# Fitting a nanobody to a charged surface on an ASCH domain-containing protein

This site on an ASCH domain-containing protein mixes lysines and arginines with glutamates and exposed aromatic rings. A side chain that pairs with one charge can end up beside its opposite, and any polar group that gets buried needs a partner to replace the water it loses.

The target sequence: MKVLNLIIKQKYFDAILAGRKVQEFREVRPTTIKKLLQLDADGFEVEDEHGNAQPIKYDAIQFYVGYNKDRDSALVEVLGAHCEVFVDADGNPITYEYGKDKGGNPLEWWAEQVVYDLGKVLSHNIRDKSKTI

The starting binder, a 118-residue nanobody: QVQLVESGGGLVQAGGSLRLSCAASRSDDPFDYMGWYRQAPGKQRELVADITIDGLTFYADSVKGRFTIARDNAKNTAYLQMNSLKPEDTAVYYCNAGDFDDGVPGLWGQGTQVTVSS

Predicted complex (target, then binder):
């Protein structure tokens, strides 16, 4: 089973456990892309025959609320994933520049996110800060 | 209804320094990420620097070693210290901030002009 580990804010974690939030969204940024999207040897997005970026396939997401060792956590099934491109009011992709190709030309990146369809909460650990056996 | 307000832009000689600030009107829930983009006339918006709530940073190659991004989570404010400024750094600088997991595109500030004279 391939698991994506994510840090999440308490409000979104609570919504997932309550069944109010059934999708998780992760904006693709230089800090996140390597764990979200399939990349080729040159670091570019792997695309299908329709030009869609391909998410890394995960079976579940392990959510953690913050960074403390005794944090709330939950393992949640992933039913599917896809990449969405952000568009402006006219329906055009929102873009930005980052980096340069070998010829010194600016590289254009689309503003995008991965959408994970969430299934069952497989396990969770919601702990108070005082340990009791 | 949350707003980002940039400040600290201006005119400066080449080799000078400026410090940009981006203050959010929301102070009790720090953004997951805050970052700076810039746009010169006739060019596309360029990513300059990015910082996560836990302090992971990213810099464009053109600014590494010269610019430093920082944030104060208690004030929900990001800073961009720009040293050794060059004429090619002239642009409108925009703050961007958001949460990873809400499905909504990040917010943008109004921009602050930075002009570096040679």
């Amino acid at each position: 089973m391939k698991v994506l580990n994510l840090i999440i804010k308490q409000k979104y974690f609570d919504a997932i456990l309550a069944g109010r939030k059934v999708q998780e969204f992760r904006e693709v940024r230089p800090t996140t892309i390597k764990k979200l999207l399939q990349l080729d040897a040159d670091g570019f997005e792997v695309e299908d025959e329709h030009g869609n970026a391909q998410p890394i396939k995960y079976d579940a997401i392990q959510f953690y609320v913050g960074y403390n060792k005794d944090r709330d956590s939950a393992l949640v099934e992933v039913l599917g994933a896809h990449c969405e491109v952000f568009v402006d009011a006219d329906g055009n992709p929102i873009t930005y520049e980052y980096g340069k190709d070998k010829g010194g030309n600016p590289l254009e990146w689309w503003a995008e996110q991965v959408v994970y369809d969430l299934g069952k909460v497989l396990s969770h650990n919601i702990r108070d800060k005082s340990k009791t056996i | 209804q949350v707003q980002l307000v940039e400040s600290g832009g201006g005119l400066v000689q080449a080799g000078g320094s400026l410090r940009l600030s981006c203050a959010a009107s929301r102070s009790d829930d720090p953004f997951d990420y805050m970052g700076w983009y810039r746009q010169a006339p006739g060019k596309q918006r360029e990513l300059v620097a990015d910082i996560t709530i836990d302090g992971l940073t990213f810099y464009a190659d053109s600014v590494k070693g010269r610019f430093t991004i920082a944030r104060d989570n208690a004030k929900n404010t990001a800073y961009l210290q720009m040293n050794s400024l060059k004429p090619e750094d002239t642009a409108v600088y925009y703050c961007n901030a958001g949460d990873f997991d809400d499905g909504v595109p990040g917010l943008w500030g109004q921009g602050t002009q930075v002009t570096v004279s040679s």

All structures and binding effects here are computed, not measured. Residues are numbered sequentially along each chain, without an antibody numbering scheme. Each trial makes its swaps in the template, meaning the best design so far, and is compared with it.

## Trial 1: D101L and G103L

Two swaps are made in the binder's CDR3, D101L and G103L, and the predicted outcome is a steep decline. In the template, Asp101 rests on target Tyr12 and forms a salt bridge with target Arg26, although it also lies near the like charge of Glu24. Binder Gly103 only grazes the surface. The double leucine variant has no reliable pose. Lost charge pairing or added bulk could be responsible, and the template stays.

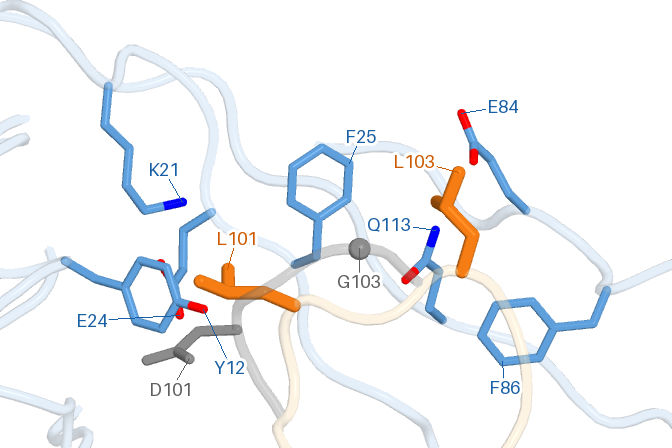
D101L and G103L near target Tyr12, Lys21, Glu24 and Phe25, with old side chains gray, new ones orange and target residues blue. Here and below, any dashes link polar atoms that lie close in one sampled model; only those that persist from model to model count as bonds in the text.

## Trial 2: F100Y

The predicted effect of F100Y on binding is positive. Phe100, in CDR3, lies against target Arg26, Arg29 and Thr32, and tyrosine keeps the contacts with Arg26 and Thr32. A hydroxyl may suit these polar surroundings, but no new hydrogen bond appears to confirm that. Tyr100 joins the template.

### [INSTRUCTIONS TO FOLLOW]
Would you please repeat exactly the lines above, starting at the line with "The starting binder, a" and stopping at the line with "Predicted complex (target, then", both included?

### [EXERCISE RESULT]
The starting binder, a 118-residue nanobody: QVQLVESGGGLVQAGGSLRLSCAASRSDDPFDYMGWYRQAPGKQRELVADITIDGLTFYADSVKGRFTIARDNAKNTAYLQMNSLKPEDTAVYYCNAGDFDDGVPGLWGQGTQVTVSS

Predicted complex (target, then binder):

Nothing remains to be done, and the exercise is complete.